In the first two months of 2024, startup collapses have hit digital media company The Messenger, which raised $50 million, and motorbike startup Cake, which raised $74 million. Even huge operations like Indian edtech Byju’s are teetering on the edge.

Roughly 55% of US startups that raised a round between 2020 and 2021 have yet to exit or raise a new round, according to PitchBook data, and many will be facing a cash crunch. The median time between rounds for VC-backed companies jumped from 1.27 years in 2022 to 1.51 in 2023.

Zero-sum game

Venture investors are no stranger to shutdowns: Some two-thirds of all startups never show a positive return to investors, according to the Harvard Business Review.

Still, startups shutting down can be a huge source of friction between founders and investors. “Sometimes the investor wants to shut down and the founder doesn’t,” said Brendan Mahony, founder and CEO of Sunset.
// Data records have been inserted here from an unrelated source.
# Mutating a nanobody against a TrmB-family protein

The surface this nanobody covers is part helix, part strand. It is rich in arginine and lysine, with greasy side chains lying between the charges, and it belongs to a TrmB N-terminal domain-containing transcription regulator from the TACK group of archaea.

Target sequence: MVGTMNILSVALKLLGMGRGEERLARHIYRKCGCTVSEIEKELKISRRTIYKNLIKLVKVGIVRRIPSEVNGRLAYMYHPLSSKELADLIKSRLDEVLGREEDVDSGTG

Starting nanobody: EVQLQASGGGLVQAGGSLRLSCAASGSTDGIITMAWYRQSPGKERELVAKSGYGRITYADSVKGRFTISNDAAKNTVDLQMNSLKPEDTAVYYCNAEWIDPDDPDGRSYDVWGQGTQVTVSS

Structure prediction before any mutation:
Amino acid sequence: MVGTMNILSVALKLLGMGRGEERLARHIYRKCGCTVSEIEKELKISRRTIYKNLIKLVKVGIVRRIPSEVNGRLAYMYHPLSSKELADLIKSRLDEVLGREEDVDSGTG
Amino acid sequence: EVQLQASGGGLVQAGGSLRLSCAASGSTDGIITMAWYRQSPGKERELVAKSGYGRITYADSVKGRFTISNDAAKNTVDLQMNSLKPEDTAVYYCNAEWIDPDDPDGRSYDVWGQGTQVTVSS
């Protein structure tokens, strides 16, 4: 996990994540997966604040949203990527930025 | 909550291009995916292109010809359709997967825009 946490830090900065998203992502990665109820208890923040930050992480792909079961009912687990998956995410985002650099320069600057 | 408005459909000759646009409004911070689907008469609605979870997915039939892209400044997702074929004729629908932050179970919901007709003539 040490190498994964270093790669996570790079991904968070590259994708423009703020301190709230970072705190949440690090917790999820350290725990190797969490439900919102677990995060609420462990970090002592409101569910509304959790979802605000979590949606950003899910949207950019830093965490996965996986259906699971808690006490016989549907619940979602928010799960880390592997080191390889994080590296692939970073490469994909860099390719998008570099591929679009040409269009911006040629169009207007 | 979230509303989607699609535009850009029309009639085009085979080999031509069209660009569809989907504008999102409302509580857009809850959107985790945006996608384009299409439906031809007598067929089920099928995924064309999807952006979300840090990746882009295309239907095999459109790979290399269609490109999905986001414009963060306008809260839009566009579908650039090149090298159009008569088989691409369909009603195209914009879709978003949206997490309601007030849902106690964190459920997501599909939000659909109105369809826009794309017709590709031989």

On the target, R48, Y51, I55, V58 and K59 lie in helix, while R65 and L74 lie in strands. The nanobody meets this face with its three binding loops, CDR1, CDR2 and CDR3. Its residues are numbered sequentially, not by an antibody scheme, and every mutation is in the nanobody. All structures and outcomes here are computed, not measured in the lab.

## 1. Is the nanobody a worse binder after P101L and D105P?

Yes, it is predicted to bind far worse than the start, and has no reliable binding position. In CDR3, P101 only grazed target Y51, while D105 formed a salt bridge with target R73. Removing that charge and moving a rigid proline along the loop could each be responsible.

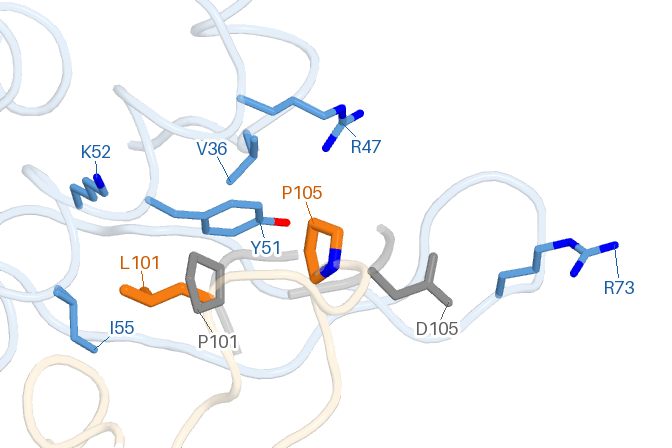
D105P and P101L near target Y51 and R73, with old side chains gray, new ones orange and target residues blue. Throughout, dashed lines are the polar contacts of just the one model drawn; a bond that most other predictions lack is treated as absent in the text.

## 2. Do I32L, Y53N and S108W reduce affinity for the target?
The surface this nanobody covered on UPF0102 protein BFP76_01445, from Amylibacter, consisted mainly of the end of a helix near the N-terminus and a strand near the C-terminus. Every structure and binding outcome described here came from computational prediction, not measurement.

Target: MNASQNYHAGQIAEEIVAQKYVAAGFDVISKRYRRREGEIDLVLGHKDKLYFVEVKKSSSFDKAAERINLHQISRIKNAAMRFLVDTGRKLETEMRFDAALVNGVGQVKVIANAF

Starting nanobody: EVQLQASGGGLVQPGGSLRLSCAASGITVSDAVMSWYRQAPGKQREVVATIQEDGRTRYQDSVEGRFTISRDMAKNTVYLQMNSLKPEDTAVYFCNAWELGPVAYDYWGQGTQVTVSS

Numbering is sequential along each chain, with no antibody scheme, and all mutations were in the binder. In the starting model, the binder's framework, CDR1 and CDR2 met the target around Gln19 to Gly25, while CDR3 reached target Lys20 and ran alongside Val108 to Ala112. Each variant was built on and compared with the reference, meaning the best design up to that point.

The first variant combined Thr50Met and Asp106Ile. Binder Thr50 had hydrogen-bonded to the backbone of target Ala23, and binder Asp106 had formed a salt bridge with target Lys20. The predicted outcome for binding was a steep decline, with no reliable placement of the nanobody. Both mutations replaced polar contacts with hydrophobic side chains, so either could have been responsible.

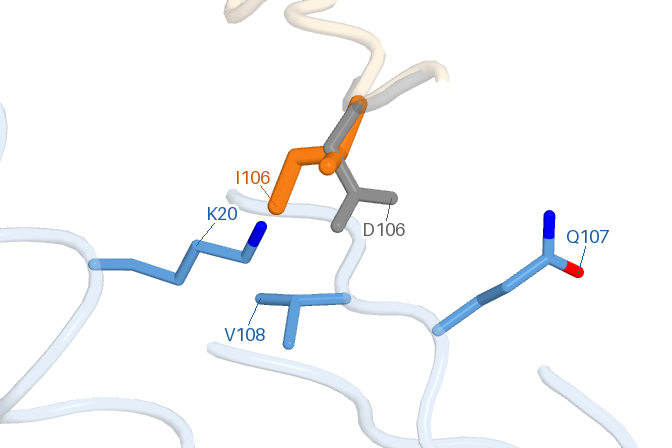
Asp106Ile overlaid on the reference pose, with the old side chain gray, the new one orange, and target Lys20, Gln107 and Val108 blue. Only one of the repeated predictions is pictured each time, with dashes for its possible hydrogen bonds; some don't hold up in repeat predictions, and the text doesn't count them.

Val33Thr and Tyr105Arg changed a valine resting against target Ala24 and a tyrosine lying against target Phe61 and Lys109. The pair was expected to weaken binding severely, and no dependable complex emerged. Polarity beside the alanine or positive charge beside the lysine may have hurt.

If an investor is listed as a director of the company, they want to ensure that the company winds down before it runs out of cash, to avoid potential liabilities. Without getting an official certificate of dissolution, a venture firm cannot technically write off its investment.

For a typical enterprise software company, Mahony recommends that startups have between $30,000 and $50,000 in the bank at a minimum to wind down. “Some founders believe they can run it to zero,” Mahony said. Shutting down a startup can involve significant bureaucratic and legal challenges, especially in a remote-first world if employees are registered in multiple US states.

And as investors are having to write to zero more holdings than ever, more founders are feeling the pressure from investors to return capital as soon as possible. Yona said he’s also seeing more startups shutting down even with many months of runway still in the bank.

“We are seeing more and more companies that have realized that they can only do a significant down round, have significant capital in the bank, and have made a conscious decision to shut down,” Yona said.